Architecture
The Cartesi Rollups framework comprises two main parts: the on-chain base layer components (where the dApp contract is deployed, such as Ethereum) and the execution layer (the Cartesi off-chain layer where the dApp runs its backend logic).
A dApp running on Cartesi consists of the following main components:
Cartesi Rollups, a set of on-chain and off-chain components that implement an Optimistic Rollup solution and provide the general framework for building dApps.
Cartesi Machine, a virtual machine (VM) that runs an entire Linux OS, in which a dApp's backend is executed.
Backend, the application's state, and verifiable logic. The backend runs inside the Cartesi Machine as a regular Linux application.
Frontend, the application's user-facing interface, such as a web app or a CLI tool like Cast.
Our backend computation operates within an off-chain virtual machine, the Cartesi Machine. Think of it as a computer running away from the blockchain. This machine is based on the RISC-V ISA, a set of instructions for processors. It runs in isolation, meaning it operates independently and is reproducible – it behaves predictably every time.
The Cartesi Machine achieves scalability by using significant off-chain computing capabilities while maintaining the security guarantees of smart contracts running natively on the blockchain.
As the Cartesi Machine and on-chain components live in different environments, the rollups node acts as middleware, bridging the communication gap between them.
Now, when a request is made to a dApp, the type of request determines how information flows between the on-chain and off-chain components.
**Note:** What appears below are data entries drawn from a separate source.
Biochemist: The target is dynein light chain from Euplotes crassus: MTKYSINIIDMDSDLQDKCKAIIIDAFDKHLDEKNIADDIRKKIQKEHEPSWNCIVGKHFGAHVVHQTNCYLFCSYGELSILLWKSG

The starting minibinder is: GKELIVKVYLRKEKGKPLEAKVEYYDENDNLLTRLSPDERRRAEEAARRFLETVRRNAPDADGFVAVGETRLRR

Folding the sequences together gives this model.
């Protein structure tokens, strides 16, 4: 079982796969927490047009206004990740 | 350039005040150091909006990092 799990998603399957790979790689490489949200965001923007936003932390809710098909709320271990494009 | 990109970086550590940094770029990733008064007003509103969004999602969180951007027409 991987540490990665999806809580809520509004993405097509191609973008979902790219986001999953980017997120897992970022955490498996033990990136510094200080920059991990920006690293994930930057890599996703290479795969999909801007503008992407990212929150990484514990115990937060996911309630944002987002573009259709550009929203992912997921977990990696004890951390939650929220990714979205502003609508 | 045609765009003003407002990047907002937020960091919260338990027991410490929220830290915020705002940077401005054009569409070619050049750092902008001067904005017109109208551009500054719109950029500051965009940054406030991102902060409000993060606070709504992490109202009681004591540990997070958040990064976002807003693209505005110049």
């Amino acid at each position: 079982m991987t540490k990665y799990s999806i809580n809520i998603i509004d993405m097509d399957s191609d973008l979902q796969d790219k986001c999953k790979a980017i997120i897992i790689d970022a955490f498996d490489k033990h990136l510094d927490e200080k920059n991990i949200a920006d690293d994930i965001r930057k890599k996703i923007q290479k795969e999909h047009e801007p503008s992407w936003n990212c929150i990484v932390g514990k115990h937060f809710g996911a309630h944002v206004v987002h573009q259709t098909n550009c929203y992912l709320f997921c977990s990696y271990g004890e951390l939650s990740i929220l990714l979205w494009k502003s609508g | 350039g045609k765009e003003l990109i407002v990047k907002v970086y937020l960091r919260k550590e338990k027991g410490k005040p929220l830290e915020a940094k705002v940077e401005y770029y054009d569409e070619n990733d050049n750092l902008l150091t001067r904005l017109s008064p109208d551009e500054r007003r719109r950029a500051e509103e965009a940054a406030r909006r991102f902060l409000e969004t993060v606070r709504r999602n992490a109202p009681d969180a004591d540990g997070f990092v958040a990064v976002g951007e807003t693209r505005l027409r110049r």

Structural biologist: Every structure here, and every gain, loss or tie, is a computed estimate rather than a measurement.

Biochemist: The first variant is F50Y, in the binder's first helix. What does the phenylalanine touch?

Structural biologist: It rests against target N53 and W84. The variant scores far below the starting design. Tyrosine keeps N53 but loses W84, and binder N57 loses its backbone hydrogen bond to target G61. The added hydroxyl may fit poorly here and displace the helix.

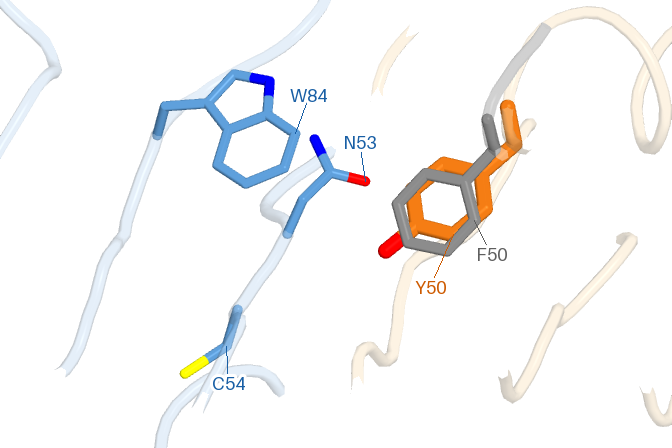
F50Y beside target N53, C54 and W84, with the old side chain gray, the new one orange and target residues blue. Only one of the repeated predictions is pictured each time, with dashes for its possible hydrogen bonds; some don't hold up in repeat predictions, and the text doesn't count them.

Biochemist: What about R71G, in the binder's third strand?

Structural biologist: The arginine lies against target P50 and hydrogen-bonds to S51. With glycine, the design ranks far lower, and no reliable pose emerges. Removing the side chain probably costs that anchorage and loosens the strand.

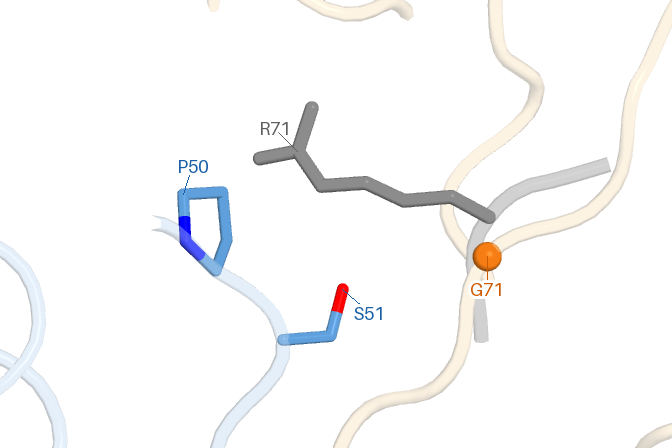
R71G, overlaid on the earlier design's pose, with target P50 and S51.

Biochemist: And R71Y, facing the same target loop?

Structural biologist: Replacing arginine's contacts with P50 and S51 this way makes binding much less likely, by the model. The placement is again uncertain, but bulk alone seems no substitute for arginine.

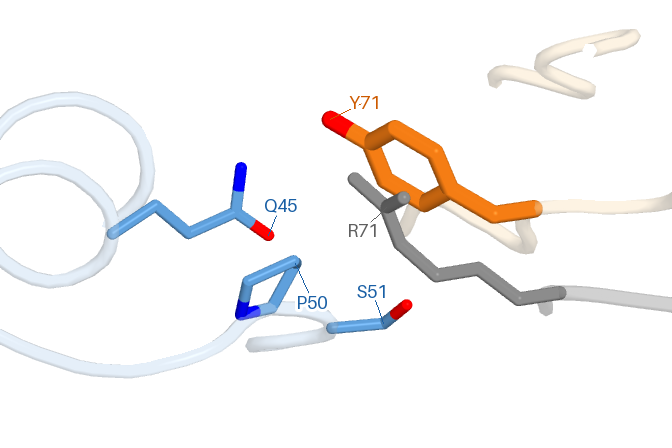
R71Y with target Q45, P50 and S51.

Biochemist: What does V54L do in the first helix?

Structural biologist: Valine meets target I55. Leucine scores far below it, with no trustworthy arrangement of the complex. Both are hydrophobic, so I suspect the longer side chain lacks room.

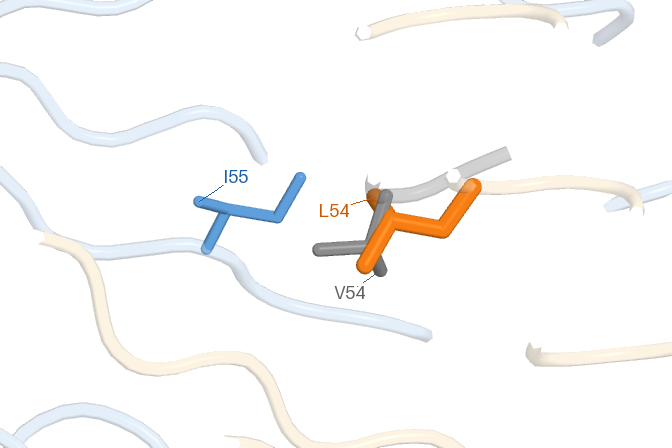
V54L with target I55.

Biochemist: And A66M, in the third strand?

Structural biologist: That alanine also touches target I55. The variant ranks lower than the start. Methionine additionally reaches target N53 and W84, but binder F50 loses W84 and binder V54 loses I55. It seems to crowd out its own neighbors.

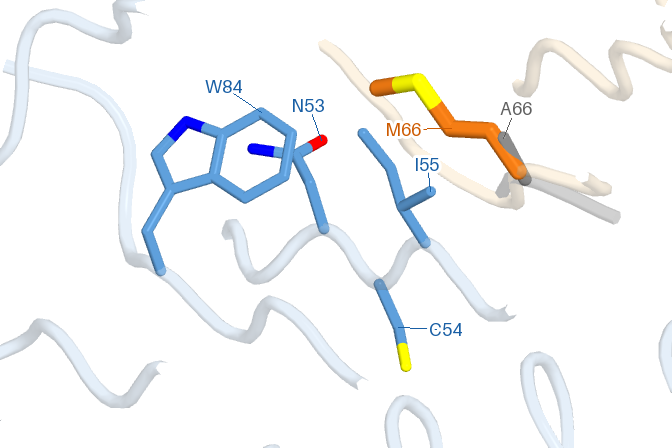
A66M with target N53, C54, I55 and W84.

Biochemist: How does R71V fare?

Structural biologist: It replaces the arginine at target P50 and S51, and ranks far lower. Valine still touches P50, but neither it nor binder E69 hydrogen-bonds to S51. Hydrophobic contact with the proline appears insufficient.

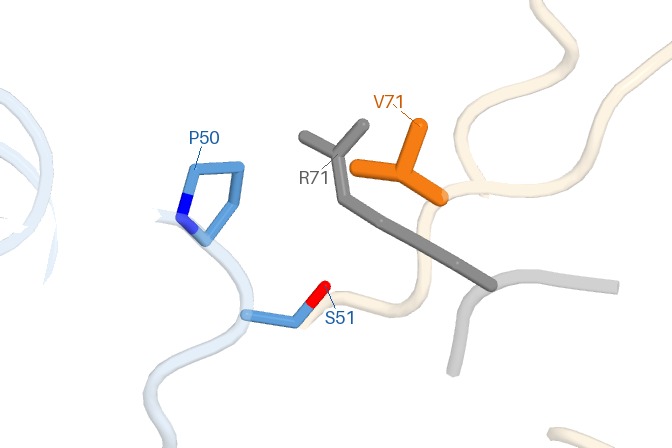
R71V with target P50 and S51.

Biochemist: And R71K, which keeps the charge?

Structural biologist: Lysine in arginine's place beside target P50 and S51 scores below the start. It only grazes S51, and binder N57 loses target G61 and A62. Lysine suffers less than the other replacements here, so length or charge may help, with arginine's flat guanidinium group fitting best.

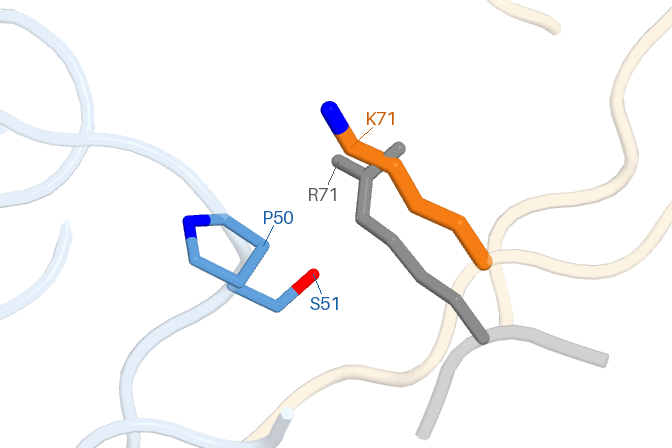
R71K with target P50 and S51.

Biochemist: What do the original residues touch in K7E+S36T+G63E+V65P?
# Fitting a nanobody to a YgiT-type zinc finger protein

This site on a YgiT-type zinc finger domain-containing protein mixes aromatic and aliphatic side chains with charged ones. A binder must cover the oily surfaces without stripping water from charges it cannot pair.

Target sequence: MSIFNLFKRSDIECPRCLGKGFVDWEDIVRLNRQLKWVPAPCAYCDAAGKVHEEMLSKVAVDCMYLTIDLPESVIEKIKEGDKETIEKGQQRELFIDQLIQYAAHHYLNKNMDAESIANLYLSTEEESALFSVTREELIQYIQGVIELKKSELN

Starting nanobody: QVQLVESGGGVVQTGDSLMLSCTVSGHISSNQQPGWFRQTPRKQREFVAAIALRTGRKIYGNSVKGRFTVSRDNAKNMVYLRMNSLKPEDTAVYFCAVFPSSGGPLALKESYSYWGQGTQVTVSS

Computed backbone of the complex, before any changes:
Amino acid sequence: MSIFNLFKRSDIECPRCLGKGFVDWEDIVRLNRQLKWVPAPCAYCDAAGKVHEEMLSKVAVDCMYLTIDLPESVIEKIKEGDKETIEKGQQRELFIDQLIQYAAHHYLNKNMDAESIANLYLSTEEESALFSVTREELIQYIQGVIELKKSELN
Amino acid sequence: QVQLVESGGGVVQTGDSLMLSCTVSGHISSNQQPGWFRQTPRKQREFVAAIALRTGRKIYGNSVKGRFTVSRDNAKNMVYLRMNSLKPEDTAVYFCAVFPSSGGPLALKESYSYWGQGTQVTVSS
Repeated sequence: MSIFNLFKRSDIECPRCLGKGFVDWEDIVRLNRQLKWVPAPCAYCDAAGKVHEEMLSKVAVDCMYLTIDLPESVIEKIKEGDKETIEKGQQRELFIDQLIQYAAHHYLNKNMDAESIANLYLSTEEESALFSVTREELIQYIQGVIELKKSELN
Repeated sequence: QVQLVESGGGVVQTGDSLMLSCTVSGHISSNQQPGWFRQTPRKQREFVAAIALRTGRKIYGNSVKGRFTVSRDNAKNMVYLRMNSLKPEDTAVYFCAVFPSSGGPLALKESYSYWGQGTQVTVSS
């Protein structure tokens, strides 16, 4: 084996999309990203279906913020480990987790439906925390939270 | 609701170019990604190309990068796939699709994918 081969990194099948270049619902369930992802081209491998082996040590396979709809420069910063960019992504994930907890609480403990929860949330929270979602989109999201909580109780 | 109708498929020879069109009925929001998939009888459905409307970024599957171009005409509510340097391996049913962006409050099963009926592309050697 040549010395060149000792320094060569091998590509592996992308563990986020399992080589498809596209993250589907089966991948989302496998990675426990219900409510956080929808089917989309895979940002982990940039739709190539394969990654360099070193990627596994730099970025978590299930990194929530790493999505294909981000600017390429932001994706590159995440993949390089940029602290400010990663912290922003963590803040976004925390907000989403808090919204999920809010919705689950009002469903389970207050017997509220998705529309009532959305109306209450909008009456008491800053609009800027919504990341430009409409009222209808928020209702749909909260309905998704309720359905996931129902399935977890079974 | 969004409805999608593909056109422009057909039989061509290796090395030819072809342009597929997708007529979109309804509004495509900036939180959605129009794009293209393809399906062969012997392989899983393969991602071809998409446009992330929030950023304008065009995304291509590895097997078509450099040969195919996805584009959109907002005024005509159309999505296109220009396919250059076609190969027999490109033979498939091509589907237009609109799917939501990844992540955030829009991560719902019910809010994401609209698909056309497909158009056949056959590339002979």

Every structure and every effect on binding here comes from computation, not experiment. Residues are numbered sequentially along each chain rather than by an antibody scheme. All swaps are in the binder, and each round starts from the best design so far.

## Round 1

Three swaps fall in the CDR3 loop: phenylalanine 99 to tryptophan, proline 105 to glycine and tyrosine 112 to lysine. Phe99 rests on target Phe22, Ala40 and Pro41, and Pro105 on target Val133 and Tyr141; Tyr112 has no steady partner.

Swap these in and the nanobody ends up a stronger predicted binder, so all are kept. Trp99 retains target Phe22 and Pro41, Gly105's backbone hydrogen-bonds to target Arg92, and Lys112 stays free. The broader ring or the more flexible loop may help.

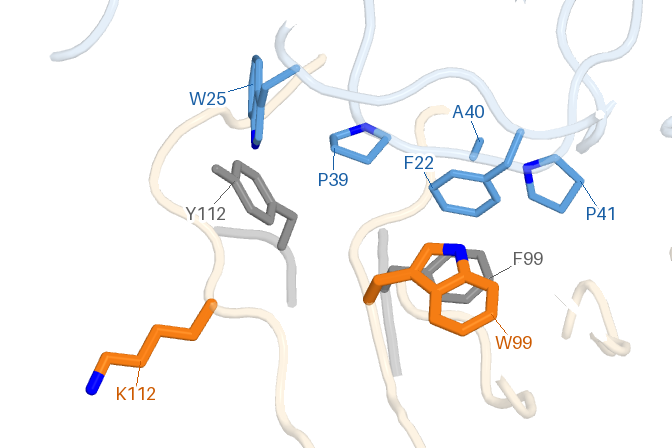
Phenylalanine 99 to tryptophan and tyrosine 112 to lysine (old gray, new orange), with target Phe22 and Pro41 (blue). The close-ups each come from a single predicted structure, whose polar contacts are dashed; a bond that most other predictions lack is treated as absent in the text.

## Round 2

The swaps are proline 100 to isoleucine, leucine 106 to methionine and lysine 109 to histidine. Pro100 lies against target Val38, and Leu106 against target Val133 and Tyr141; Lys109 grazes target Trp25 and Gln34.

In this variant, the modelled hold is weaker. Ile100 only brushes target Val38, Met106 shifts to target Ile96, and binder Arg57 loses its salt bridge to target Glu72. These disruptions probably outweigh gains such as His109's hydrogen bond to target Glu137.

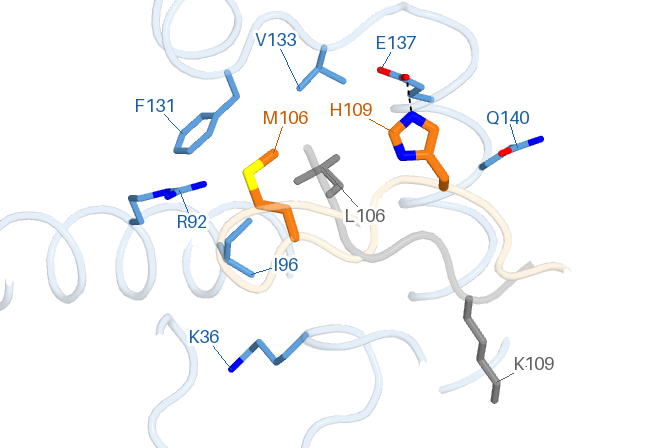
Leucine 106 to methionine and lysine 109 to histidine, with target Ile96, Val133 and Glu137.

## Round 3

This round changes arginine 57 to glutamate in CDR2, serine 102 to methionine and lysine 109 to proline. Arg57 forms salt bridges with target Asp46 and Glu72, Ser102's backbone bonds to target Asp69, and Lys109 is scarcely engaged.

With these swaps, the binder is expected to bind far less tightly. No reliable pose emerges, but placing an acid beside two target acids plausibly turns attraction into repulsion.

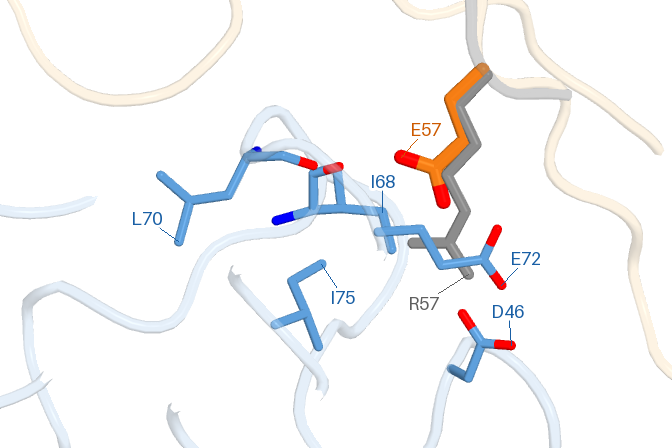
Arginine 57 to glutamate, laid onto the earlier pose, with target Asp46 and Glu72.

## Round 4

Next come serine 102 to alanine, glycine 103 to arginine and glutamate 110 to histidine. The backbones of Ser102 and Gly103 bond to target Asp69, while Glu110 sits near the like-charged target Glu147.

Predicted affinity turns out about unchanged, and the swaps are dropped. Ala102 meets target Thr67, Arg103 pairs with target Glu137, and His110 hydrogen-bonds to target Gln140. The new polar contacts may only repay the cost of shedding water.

For example, it could involve sending data to the off-chain Cartesi Machine for computation and then returning the results to the on-chain smart contracts.
On-chain components
The on-chain part of Cartesi Rollups involves deployed base layer smart contracts, each with distinct roles for your dApp. Every Cartesi dApp leverages the functionality these contracts provide.
InputBox: This contract receives inputs from users who want to interact with the off-chain layer. All inputs to your dApp go through this contract.
CartesiDApp: This
CartesiDApp
contract is instantiated for each dApp (i.e., each dApp has its application address). With this address, an application can hold ownership over digital assets on the base layer, like Ether, ERC-20 tokens, and NFTs.CartesiDAppFactory: The
CartesiDAppFactory
contract allows anyone to deployCartesiDApp
contracts with a simple function call. It provides greater convenience to the deployer and security to users and validators, as they know the bytecode could not have been altered maliciously.Portals: These are a set of contracts used to safely teleport assets from the base layer to the execution environment of your dApp. Currently, there are Portal contracts for the following types of assets: Ether (ETH), ERC-20 (Fungible tokens), ERC-721 (Non-fungible tokens), ERC-1155 single transfer and ERC-1155 batch token transfers.
Off-chain layer
The execution layer is off-chain and consists of the Cartesi Node, which handles input processing to change the dApp state.
It can act as a validator and inspect the dApp state.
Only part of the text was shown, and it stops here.